* _EXERCISE_: Determine which lines of the records include the word "effects", and copy them.

:: THE DATA

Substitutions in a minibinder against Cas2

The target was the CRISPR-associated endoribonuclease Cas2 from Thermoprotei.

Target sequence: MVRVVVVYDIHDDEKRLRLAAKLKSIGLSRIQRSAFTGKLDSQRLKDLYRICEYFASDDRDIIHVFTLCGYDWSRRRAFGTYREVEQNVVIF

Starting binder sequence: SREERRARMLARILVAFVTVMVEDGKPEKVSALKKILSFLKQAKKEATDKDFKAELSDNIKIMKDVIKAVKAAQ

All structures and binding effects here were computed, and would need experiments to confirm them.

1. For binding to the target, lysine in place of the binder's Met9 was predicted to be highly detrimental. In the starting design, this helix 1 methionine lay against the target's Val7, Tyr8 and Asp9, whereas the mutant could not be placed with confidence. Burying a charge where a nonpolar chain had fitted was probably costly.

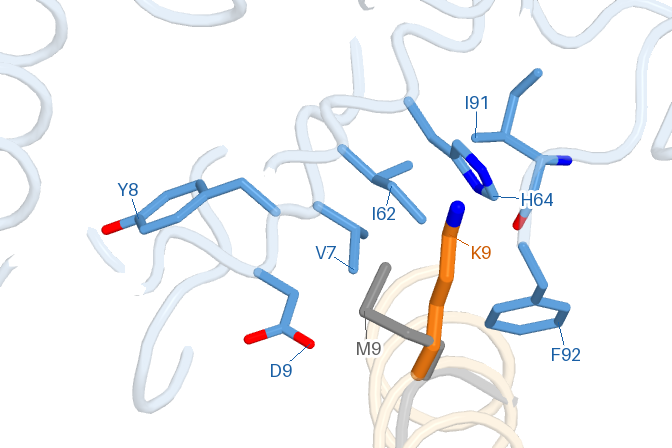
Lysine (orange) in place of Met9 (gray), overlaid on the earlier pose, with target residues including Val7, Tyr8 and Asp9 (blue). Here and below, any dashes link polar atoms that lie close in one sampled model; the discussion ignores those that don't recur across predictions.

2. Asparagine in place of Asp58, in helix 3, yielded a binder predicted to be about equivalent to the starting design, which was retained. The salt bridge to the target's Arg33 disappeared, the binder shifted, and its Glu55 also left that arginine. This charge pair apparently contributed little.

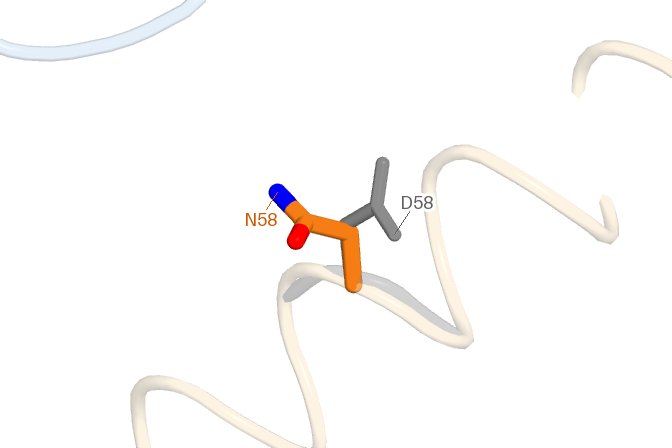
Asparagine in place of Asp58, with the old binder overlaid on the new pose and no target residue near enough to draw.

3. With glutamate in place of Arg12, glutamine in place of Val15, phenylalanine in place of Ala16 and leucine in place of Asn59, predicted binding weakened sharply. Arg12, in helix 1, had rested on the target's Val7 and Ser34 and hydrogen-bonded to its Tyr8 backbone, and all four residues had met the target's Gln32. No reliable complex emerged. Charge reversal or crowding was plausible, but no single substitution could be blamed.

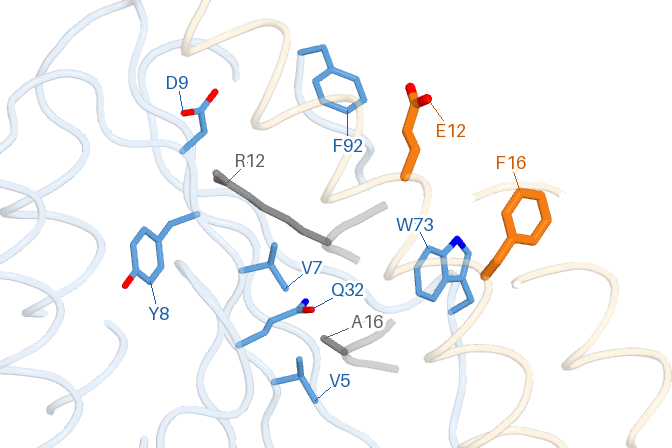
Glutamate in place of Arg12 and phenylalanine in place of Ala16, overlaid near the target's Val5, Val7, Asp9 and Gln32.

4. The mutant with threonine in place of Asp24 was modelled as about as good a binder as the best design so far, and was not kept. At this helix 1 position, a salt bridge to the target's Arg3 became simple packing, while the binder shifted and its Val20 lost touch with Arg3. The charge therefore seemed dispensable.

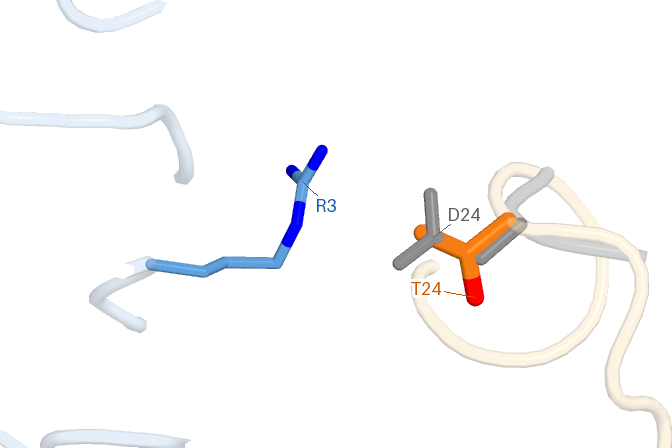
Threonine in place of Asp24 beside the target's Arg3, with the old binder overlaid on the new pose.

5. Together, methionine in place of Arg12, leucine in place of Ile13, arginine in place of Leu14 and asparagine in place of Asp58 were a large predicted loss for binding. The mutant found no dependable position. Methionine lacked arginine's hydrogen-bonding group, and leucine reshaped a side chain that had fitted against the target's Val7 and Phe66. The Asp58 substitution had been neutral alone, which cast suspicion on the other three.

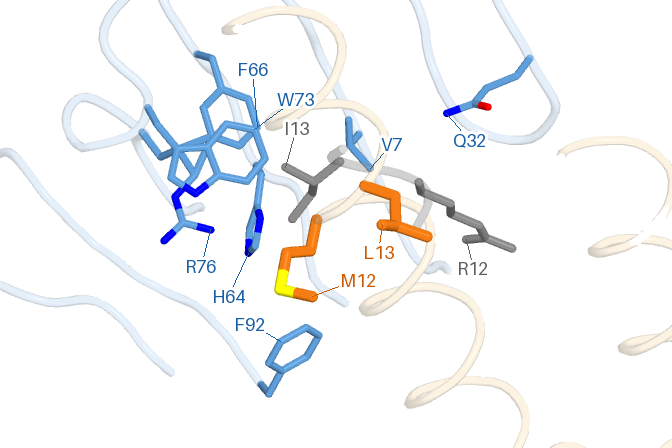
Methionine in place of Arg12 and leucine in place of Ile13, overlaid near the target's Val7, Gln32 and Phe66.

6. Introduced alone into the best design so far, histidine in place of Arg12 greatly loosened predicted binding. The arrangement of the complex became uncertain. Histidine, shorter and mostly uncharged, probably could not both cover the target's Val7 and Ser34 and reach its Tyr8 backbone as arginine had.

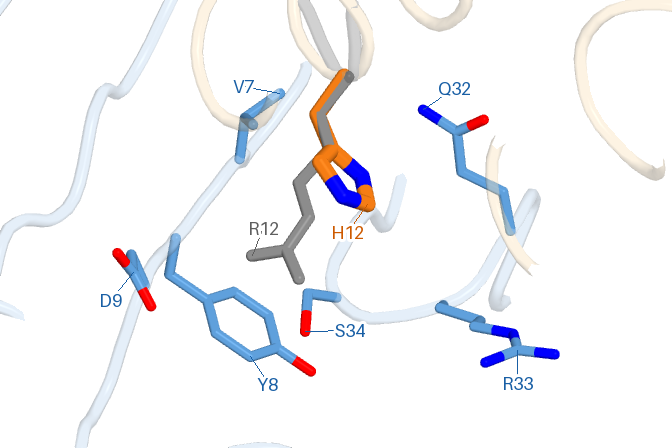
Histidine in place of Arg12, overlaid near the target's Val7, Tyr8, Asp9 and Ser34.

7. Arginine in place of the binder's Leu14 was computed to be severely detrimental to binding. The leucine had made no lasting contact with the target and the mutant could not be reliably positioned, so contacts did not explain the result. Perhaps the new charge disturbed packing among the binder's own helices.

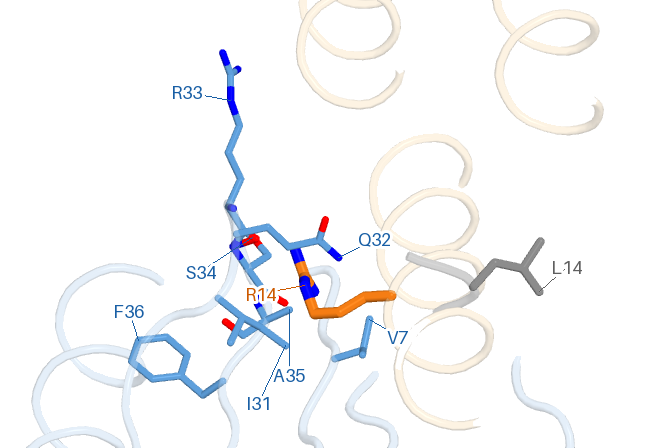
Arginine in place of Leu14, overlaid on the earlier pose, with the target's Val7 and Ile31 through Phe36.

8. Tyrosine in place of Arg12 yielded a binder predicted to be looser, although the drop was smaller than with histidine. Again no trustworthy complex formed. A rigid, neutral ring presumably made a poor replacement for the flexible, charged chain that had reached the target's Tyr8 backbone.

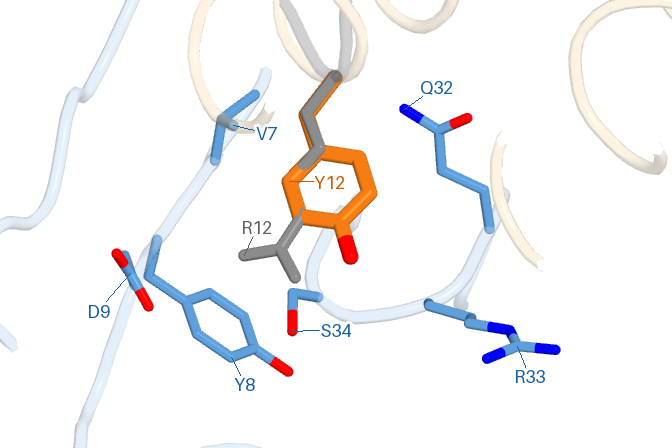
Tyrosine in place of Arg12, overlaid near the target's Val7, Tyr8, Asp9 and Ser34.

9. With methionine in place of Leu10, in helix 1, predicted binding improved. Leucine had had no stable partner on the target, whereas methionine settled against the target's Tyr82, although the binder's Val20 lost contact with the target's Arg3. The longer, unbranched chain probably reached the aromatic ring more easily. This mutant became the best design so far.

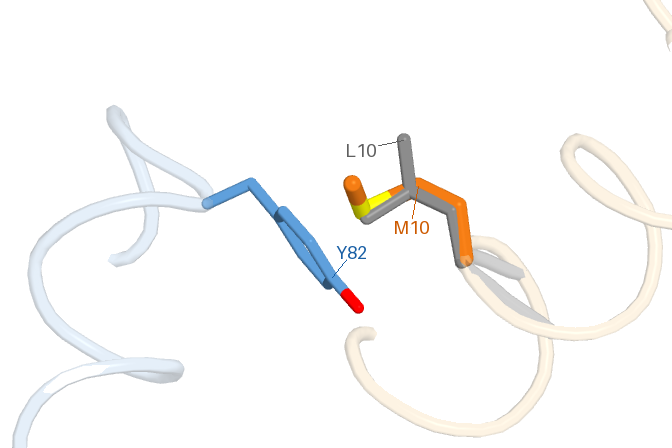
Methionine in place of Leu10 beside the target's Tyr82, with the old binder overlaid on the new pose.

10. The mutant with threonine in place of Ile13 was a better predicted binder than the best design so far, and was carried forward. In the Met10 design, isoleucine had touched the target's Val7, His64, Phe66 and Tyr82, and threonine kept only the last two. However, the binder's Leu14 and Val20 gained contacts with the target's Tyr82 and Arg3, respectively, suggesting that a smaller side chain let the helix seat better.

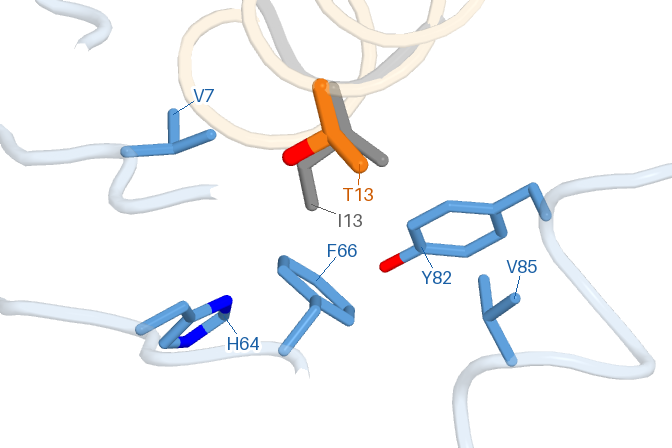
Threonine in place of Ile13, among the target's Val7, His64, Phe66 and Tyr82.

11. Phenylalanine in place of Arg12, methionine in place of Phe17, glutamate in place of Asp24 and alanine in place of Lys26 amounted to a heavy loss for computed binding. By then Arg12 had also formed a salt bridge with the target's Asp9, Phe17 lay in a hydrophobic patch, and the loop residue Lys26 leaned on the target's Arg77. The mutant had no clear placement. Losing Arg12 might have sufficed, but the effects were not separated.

::::

* _RESULT FOR THIS EXERCISE_:
All structures and binding effects here were computed, and would need experiments to confirm them.
11. Phenylalanine in place of Arg12, methionine in place of Phe17, glutamate in place of Asp24 and alanine in place of Lys26 amounted to a heavy loss for computed binding. By then Arg12 had also formed a salt bridge with the target's Asp9, Phe17 lay in a hydrophobic patch, and the loop residue Lys26 leaned on the target's Arg77. The mutant had no clear placement. Losing Arg12 might have sufficed, but the effects were not separated.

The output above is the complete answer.